Cronenberg has been influenced by the writing of media philosopher Marshall McLuhan, a who predicted social entanglement with technolgy's influence. "If a new technology extends one or more of our senses outside us into the social world, then new ratios among all of our senses will occur in that particular culture. It is comparable to what happens when a new note is added to a melody. And when the sense ratios alter in any culture then what had appeared lucid before may suddenly become opaque, and what had been vague or opaque will become translucent." This being said, Max's illusion becomes the reality. Consider not just what the video signal does to Max, but how it affects his personality, as he metamorphisizes with his new ability. He turns from a sexual curious individual, to a faithful user. This isn't the first time Cronenberg's archetypes ran into the same problem. Max represents a form of dependance that is most likely on of Cronenberg's most important themes. In Naked Lunch (1991), Bill has the desire to go to hell and back to find a true story even if it's blurred with hallucinations, but dependance to drugs fuels his most dreadful mishaps toward achievement only to bring his ever circling despair. In Rabid (1977) a woman is turned into a subhuman vampire, with a phallic stinger in her arm pit, from which she claims she can't stop consuming human blood. You might actually give that a defiention of maternal pahllus. Technolgy dependance is at it's cusp in Existenz (1999) a video game designer finds her life in her virtual world where she feels most safe in its metaphorical womb. It's almost striking to see the game port as a umbilical cord. Stereo (1967) opens to the protagonist cautionary description of psychic addiction among a telepathics, how if they are separated mentally from a subject, the results could be brain damage, or temporal alienation. Dependance is a pre-requisite theme in a Croneberg film.

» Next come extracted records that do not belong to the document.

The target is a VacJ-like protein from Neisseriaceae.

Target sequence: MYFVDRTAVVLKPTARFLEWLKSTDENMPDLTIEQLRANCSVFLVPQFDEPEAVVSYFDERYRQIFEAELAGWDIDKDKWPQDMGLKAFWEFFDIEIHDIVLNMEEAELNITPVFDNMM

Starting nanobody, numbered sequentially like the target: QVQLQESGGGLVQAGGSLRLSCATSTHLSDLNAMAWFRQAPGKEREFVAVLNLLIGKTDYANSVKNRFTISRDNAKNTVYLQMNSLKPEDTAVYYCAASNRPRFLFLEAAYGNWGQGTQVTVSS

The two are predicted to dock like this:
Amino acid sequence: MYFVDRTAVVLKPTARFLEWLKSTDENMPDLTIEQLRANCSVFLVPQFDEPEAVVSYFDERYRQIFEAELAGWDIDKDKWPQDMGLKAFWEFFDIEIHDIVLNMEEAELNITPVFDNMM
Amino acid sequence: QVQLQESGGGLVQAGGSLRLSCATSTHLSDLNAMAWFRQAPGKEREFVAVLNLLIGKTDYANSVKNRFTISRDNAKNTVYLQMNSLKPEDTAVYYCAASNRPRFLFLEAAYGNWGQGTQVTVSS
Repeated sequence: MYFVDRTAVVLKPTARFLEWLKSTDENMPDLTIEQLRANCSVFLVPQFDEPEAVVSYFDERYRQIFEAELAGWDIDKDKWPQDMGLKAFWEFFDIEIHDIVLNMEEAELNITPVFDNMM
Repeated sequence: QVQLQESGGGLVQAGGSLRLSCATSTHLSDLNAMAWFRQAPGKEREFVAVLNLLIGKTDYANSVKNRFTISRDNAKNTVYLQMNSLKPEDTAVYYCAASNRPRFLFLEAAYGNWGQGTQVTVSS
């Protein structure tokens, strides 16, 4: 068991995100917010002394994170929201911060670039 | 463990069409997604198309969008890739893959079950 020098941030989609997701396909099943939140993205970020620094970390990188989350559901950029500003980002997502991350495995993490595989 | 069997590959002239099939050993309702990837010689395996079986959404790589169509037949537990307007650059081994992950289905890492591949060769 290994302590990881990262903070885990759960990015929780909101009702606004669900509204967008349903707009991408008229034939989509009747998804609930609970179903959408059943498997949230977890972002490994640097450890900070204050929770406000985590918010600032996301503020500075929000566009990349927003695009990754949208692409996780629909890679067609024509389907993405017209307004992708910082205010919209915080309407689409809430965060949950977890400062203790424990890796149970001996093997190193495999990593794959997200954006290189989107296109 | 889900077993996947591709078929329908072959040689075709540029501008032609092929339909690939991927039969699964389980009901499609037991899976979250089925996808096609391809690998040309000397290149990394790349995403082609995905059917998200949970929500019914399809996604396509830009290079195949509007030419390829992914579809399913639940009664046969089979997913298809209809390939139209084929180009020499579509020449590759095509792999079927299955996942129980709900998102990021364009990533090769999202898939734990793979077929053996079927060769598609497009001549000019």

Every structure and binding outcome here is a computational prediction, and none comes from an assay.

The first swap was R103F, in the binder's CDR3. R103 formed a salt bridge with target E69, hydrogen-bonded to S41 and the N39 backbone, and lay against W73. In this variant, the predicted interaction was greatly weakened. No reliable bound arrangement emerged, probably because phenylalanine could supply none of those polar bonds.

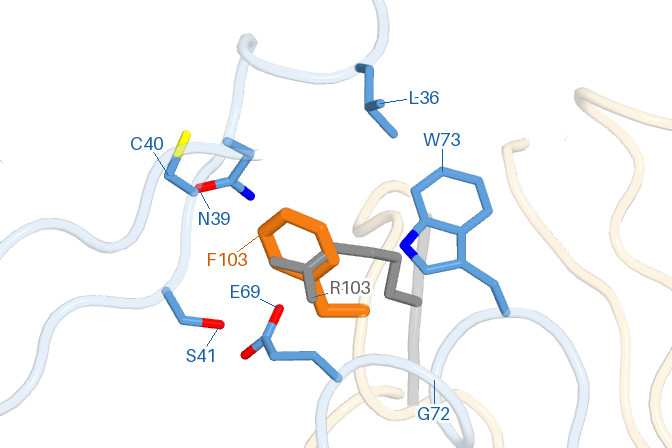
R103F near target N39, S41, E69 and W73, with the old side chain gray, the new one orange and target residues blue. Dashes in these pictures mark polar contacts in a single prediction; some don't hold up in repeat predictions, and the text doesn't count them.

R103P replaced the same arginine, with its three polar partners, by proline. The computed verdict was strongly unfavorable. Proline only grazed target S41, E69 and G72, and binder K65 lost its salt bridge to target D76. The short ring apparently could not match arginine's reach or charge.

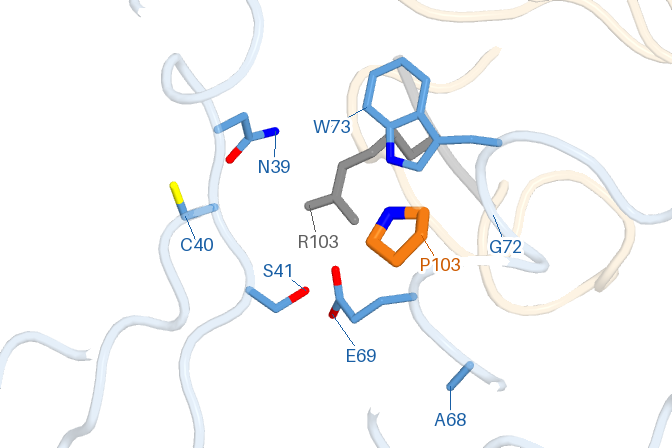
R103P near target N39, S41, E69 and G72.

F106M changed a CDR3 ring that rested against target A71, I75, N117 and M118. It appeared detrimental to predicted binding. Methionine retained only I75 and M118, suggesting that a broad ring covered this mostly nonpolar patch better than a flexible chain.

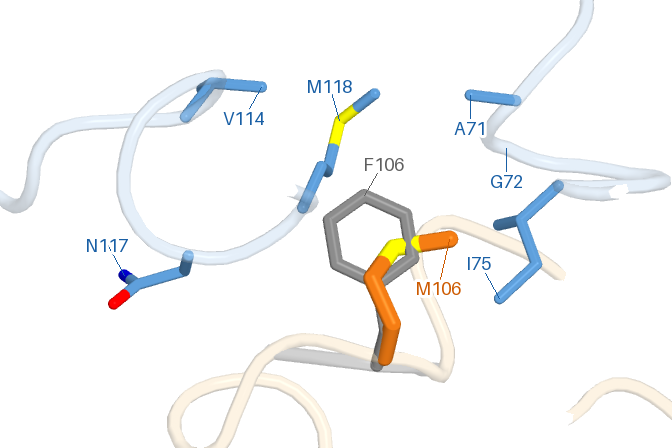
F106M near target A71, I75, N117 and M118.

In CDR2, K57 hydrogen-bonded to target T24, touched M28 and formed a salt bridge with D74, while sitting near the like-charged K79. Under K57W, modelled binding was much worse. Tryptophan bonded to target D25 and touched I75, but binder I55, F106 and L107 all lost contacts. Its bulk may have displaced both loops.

In the whole scheme of things, Croneneberg, like Antonioni and even Bunuel, is a full blown modernist. The idea of emergence of technology isn't a revolutionary statement against it, an assimilation with it. As much as we try to free ourselves from the image, it's already predetermined. Identity changes with technology as new vices, as does Max's final showdown with his self image in the Television. It's death and rebirth. Death of the old body with limitations. Birth to full assimilation with technology. They are all in the same circle, and it does go full circle. It's statement seems doomed in this 1980's perspective, but it's almost preminisive as it's reverberation we still feel today.